Descontada em MS, brasileiros pagaram toda a dívida da construção de Itaipu
Última parcela foi quitada em fevereiro deste ano, e Brasil pagou para a hidrelétrica US$ 85,7 bilhões (R$ 428,9 bilhões) no período de 1985 a 2022.
Análises dos fluxos financeiros e da repartição de energia da hidrelétrica de Itaipu mostram que os brasileiros pagaram integralmente a dívida da construção da usina binacional no rio Paraná, entre o Brasil e o Paraguai.
O pagamento da tarifa dessa energia no lado brasileiro está obrigatoriamente embutido em conta de luz, inclusive do sul-mato-grossense, justamente para garantir que a dívida seria paga, e Itaipu, mantida.
A última parcela foi quitada em fevereiro deste ano.
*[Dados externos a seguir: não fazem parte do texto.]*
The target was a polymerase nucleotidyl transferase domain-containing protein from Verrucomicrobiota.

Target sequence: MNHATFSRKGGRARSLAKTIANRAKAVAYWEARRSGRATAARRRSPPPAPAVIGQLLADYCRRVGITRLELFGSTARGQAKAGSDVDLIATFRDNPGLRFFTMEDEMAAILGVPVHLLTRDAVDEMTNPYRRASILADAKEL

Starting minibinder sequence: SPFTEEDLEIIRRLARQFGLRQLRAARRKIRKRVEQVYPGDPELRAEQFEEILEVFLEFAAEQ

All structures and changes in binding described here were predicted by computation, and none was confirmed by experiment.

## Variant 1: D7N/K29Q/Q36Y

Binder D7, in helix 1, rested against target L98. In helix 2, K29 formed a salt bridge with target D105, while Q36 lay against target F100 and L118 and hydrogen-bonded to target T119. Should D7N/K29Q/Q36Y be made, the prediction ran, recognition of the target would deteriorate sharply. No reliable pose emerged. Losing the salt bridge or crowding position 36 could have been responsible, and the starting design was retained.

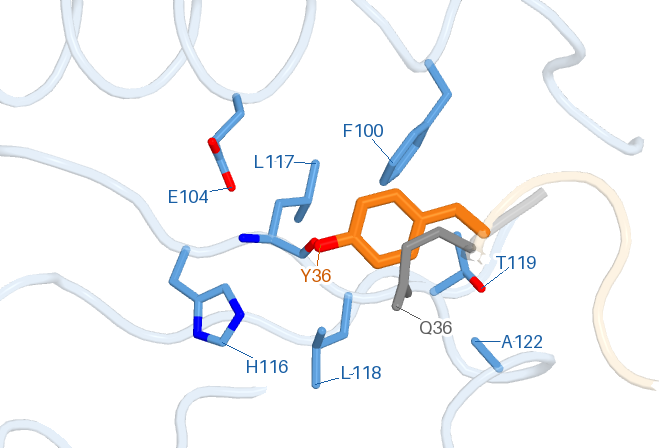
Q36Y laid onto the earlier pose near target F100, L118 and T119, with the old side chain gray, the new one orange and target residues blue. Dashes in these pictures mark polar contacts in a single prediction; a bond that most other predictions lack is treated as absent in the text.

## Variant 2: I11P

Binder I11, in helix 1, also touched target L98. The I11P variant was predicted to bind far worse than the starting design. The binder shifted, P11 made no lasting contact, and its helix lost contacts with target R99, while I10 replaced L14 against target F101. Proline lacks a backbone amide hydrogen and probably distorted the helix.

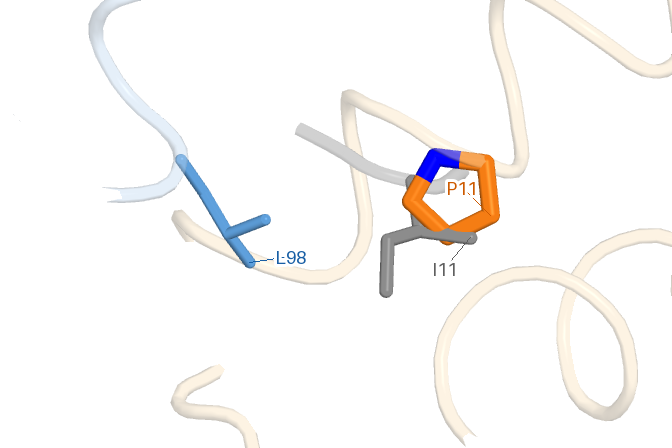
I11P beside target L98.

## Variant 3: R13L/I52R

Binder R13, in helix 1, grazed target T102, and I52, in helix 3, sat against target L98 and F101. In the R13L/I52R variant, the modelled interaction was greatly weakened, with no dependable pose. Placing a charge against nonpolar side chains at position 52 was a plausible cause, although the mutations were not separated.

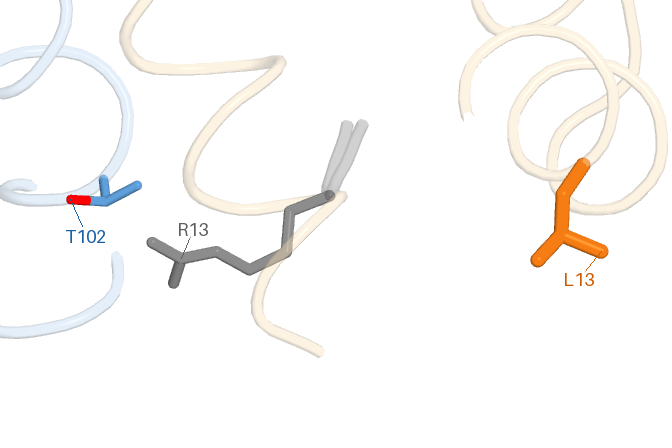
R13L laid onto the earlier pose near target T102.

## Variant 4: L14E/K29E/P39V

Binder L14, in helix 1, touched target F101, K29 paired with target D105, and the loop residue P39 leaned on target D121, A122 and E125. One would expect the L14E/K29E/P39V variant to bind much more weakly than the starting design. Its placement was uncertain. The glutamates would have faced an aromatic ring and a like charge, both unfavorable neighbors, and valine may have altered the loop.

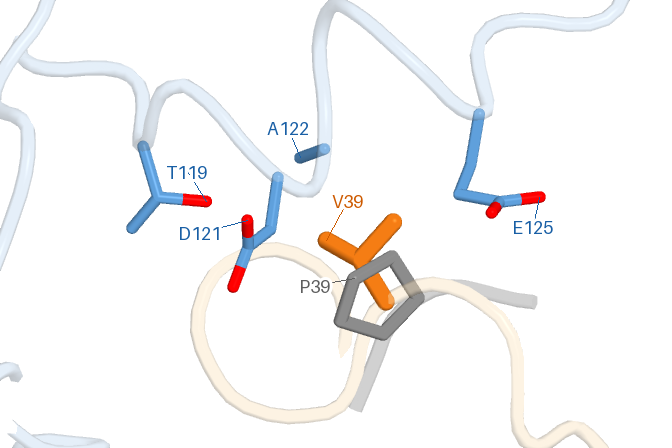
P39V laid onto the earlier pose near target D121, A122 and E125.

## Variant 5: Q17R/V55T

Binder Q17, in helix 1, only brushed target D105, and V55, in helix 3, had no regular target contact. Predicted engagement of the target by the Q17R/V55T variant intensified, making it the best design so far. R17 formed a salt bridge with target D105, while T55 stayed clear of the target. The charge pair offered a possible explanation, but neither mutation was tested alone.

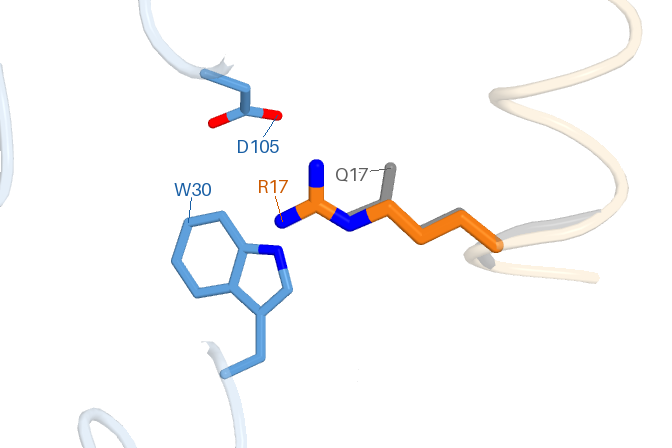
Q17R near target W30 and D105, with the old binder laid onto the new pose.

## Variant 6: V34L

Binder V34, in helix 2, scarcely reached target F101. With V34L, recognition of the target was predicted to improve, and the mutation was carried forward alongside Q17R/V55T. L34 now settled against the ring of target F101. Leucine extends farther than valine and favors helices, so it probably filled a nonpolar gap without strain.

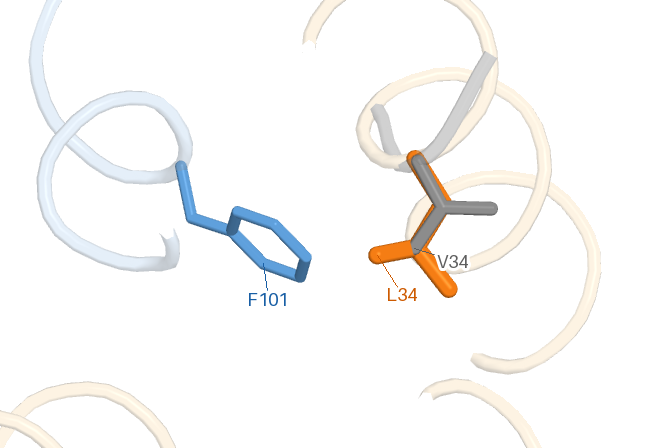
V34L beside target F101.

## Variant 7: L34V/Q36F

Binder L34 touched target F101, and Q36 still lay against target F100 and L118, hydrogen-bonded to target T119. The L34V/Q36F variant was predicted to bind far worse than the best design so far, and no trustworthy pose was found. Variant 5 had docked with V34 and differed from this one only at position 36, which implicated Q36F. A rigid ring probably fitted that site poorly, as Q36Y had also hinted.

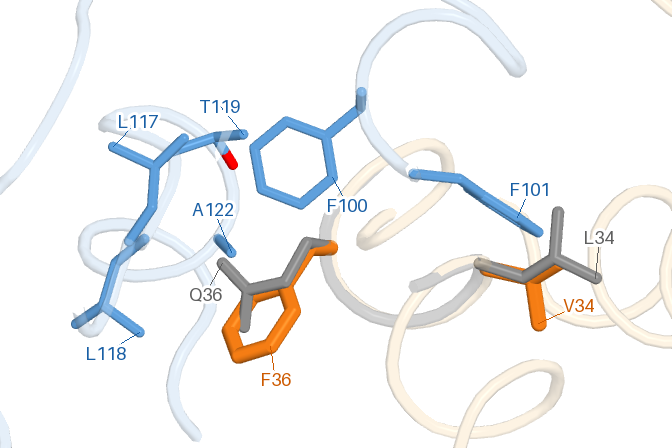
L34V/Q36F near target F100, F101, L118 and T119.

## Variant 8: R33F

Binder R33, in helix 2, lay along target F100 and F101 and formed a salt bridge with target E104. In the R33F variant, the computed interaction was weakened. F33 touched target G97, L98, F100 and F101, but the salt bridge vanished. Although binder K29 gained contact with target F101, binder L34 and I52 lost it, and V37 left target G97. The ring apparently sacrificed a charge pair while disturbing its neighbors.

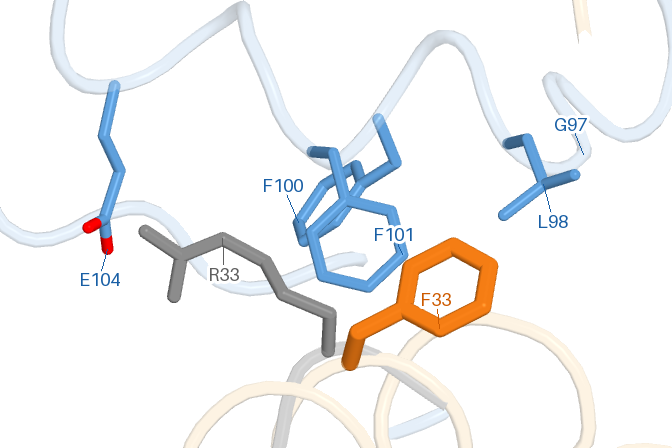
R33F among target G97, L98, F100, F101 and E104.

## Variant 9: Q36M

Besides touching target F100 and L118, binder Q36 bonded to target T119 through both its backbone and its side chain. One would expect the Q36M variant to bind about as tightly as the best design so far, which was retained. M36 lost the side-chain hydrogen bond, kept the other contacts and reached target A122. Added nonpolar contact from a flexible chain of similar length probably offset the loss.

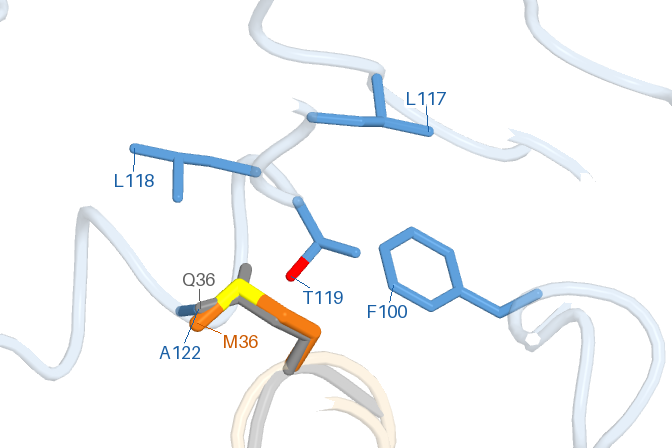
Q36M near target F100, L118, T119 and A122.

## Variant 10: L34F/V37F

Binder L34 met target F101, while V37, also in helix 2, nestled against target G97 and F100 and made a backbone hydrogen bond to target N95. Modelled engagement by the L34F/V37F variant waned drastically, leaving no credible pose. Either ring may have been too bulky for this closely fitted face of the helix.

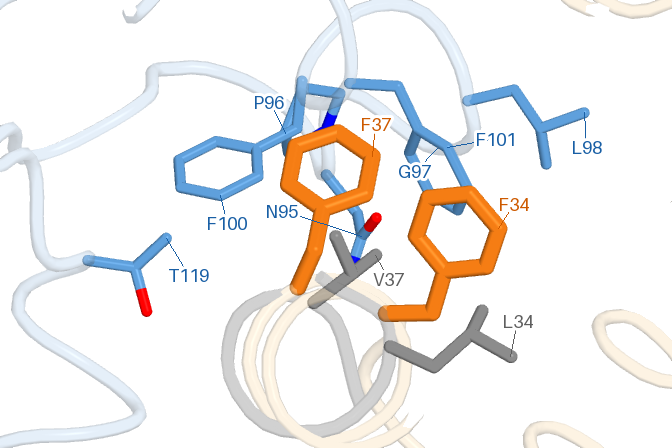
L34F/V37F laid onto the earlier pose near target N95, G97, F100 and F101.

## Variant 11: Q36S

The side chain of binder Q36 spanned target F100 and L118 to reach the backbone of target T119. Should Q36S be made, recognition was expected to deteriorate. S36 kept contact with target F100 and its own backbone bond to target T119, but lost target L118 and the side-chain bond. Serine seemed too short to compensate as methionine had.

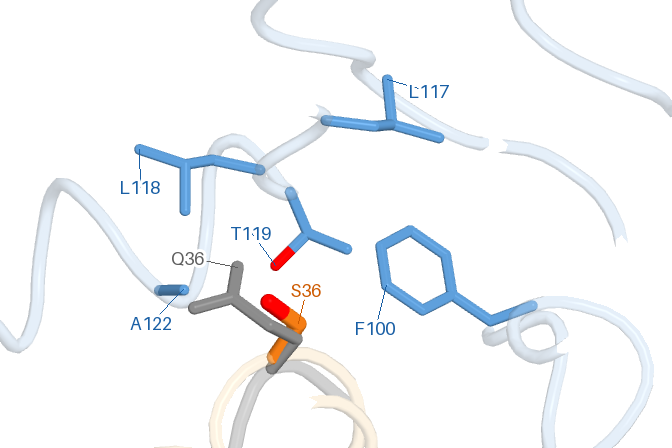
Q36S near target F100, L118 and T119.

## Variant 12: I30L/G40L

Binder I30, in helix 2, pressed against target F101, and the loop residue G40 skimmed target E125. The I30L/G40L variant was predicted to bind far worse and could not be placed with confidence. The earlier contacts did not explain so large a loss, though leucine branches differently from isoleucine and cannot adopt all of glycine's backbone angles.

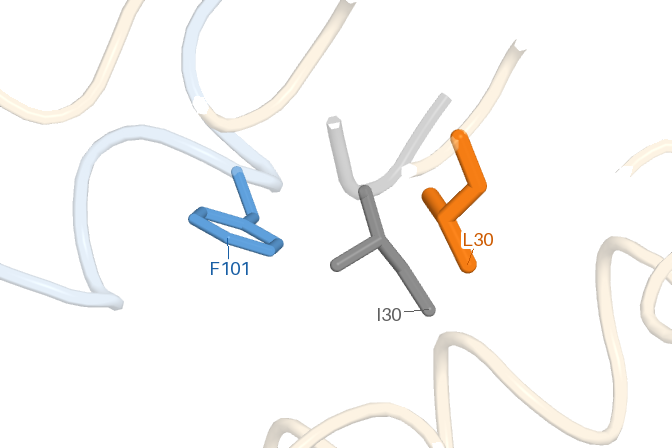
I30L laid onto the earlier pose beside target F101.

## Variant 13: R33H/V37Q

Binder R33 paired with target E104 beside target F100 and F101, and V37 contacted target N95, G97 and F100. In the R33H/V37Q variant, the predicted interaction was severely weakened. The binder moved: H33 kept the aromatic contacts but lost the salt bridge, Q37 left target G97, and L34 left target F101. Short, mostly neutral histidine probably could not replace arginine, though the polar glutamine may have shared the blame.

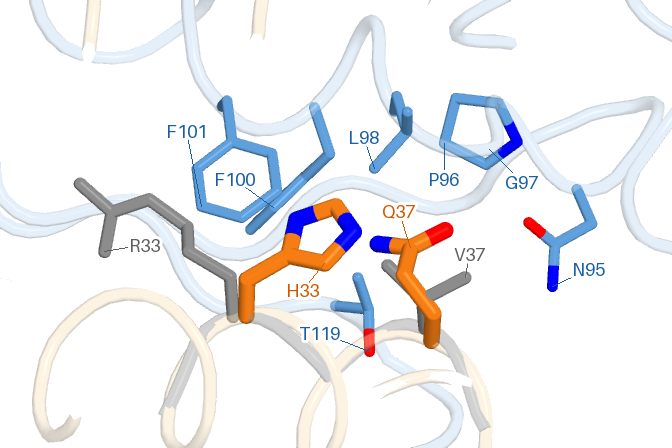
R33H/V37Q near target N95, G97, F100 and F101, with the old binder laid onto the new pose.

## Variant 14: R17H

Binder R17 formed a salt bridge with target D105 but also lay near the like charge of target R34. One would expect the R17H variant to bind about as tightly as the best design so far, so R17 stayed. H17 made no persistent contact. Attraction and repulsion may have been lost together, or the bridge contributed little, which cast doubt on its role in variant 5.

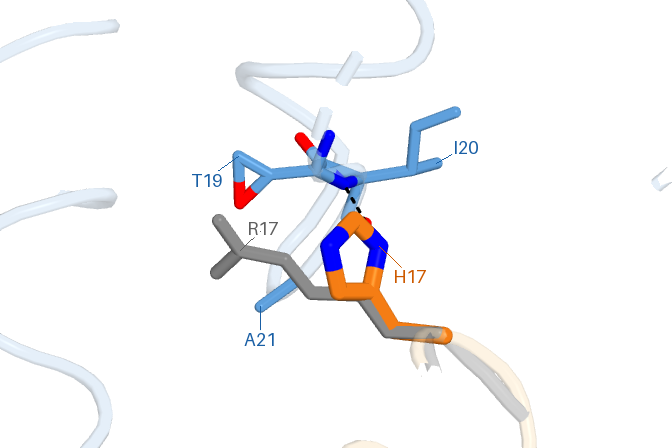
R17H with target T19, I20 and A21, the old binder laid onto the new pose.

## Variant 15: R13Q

Foram pagos US$ 63,3 bilhões (R$ 313 bilhões) no total, US$ 35,4 bilhões (R$ 175 bilhões) a título de amortização de dívida e US$ 27,9 (R$ 138 bilhões) de juros. Os consumidores seguem mantendo a operação da hidrelétrica.
Um grupo de 31 distribuidoras que atendem dez estados e o Distrito Federal nas regiões Sul, Sudeste e Centro-Oeste repassa os custos para os brasileiros.
Os itens financeiros ficam detalhados no chamado Anexo C desse documento, que começa a ser renegociado pelos dois países neste fim de ano. Trata-se de um momento histórico, em que será possível redefinir o futuro da energia da usina.
Os cálculos sobre o fluxo financeiro de Itaipu foram realizados pelo Instituto Acende Brasil, um think tank da área de energia, espécie de centro de estudos dedicado ao desenvolvimento de ações e projetos que buscam reforçar a transparência e sustentabilidade do setor elétrico do país.
O estudo já foi entregue ao Itamaraty, como contribuição para a revisão do Anexo C. A base de dados foram os balanços financeiros divulgados pela própria empresa.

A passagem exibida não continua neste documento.